Last week we reported Travis County Justice of the Peace Nicholas Chu signed an order requiring landlords to prove their properties aren’t under federal eviction guidelines created by the CARES Act.
The legislation passed by Congress last month include a 120-day moratorium on evictions and the elimination of late fees for properties where the federal government has a financial interest.
The CARES Act could protect tenants in eligible properties from eviction until August 24.
You can check to verify whether your property falls under federal eviction protections using a database created by The National Low Income Housing Coalition.
The coalition says the database is not exhaustive and doesn’t include eligible single-family homes or all Fannie Mae and Freddie Mac mortgaged properties.

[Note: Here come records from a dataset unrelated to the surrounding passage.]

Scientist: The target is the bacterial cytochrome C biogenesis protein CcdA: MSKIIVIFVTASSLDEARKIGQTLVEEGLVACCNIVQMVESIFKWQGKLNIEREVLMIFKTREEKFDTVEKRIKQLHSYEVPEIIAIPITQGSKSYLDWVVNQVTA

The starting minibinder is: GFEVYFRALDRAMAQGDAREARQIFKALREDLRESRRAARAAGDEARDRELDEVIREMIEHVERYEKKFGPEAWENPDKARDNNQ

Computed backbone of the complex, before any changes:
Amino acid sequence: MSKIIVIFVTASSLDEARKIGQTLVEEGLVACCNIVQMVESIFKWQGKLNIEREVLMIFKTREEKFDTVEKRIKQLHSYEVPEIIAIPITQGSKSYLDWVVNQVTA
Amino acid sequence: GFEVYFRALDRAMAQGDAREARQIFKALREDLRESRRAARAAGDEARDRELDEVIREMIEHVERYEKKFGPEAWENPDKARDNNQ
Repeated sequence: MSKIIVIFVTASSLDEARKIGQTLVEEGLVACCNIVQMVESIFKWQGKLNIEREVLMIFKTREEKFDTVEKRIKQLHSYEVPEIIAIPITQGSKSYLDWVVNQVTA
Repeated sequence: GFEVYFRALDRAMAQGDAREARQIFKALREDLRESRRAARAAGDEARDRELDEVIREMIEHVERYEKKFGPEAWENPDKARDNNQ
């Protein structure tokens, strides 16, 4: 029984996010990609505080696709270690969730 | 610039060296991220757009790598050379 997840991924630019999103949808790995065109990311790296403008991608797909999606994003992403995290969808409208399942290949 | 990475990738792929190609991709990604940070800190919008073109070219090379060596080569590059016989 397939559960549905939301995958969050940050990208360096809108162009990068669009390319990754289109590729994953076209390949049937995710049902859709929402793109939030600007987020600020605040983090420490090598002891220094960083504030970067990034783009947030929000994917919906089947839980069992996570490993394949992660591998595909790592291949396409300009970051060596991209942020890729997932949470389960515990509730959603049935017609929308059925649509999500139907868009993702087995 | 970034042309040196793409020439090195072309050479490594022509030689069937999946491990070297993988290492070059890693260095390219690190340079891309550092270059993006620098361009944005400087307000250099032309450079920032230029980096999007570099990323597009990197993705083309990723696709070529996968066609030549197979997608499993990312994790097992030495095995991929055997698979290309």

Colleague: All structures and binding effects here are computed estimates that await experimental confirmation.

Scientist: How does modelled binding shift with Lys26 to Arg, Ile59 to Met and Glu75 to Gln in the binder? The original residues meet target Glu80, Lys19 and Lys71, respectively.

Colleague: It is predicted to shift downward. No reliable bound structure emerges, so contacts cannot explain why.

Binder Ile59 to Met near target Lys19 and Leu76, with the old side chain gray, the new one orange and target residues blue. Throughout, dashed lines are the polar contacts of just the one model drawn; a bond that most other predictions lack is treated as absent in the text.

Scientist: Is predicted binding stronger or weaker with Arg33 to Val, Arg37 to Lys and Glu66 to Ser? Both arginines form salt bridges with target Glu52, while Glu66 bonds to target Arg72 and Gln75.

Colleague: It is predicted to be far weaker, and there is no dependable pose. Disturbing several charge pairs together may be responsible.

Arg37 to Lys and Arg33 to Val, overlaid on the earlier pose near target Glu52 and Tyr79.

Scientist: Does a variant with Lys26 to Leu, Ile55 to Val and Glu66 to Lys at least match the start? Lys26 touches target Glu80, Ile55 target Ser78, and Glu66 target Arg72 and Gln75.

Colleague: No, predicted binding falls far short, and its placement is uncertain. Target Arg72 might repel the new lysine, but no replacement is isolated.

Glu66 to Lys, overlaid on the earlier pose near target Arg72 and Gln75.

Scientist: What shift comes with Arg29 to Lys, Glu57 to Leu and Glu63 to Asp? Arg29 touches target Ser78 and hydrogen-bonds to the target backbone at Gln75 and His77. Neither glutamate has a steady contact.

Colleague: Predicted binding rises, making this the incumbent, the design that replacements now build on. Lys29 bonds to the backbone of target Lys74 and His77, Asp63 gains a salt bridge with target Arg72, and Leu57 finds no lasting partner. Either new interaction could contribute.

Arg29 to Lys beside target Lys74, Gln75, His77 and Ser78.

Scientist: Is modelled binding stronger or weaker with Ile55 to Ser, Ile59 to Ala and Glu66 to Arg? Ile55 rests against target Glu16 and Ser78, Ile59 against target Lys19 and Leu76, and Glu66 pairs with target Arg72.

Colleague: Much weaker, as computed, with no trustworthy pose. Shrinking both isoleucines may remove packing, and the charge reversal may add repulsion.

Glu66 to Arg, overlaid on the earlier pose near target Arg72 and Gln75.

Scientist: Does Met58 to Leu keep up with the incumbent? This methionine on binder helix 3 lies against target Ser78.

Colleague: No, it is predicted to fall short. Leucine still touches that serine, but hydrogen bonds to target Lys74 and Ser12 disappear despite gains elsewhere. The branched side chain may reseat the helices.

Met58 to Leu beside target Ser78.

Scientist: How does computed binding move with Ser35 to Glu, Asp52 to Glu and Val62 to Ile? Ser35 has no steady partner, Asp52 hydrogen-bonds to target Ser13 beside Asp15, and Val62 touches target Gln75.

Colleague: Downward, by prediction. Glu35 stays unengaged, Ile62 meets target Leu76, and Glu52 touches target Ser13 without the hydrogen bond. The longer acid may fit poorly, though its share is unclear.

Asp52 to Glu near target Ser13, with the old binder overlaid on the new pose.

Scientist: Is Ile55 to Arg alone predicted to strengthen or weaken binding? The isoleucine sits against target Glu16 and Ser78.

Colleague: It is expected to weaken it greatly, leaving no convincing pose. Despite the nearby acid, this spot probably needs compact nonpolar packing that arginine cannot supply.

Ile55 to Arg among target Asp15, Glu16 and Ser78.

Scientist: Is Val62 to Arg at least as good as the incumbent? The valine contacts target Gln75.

The Texas Supreme Court has also pushed back eviction hearings statewide until after May 18th.
Texas Law Help has put together a list of local eviction protection orders in Texas.
For example, Austin City Council passed an ordinance March 26 that requires landlords in the city to create a 60-day grace period after rent is due, so renters can come up with money or set up payment plans before being evicted.
Texas receives low grade for renter protections
A group of researchers from Princeton University known as the Eviction Lab gave Texas a low score for COVID-19 eviction protections.
The score of 1.28 out of a possible 5, while low, ranks the state 27th in the country.
The group says it ranks states based on the following:
- Initiation of eviction: whether a state bars landlords from serving tenants with notice to quit and filing an eviction action for nonpayment related to COVID-19 and other reasons.
- Court process: whether a state suspends eviction hearings, stays writs, orders, or judgments of possession, tolls or extends court deadlines, and seals eviction case records.
- Enforcement of eviction order: whether a state bars law enforcement from executing an eviction order, including cases of COVID-19-related hardship, nonpayment, or all non-emergency cases.
- Short-term supports: whether a state extends eviction moratoriums and emergency protections past the state of emergency, provides a grace period to pay rent, bars landlords from reporting tenants to credit bureaus, and halts foreclosures. In addition, the scorecard tracks whether utilities are barred from disconnecting service or are required to reconnect service without a fee, though these measures are not included in states’ final scores because the state is not always the actor.
- Tenancy preservation measures: whether a state bars late fees, extends tenants’ legal representation in housing court, provides for safe and decent housing (through rental assistance or some other measure to provide relief from rental debt), and bars rent raises during and after the pandemic.
You can see how The Eviction Lab ranks other states here.
Campbell tells KXAN weak protections for renters become even more glaring during an economic crisis like the one we’re experiencing now.
He says he’s seeing landlords try and take matters into their own hands, using wrongful lockouts and utility cutoffs.
“We’re going to see landlords getting away with things they wouldn’t have before,” he said.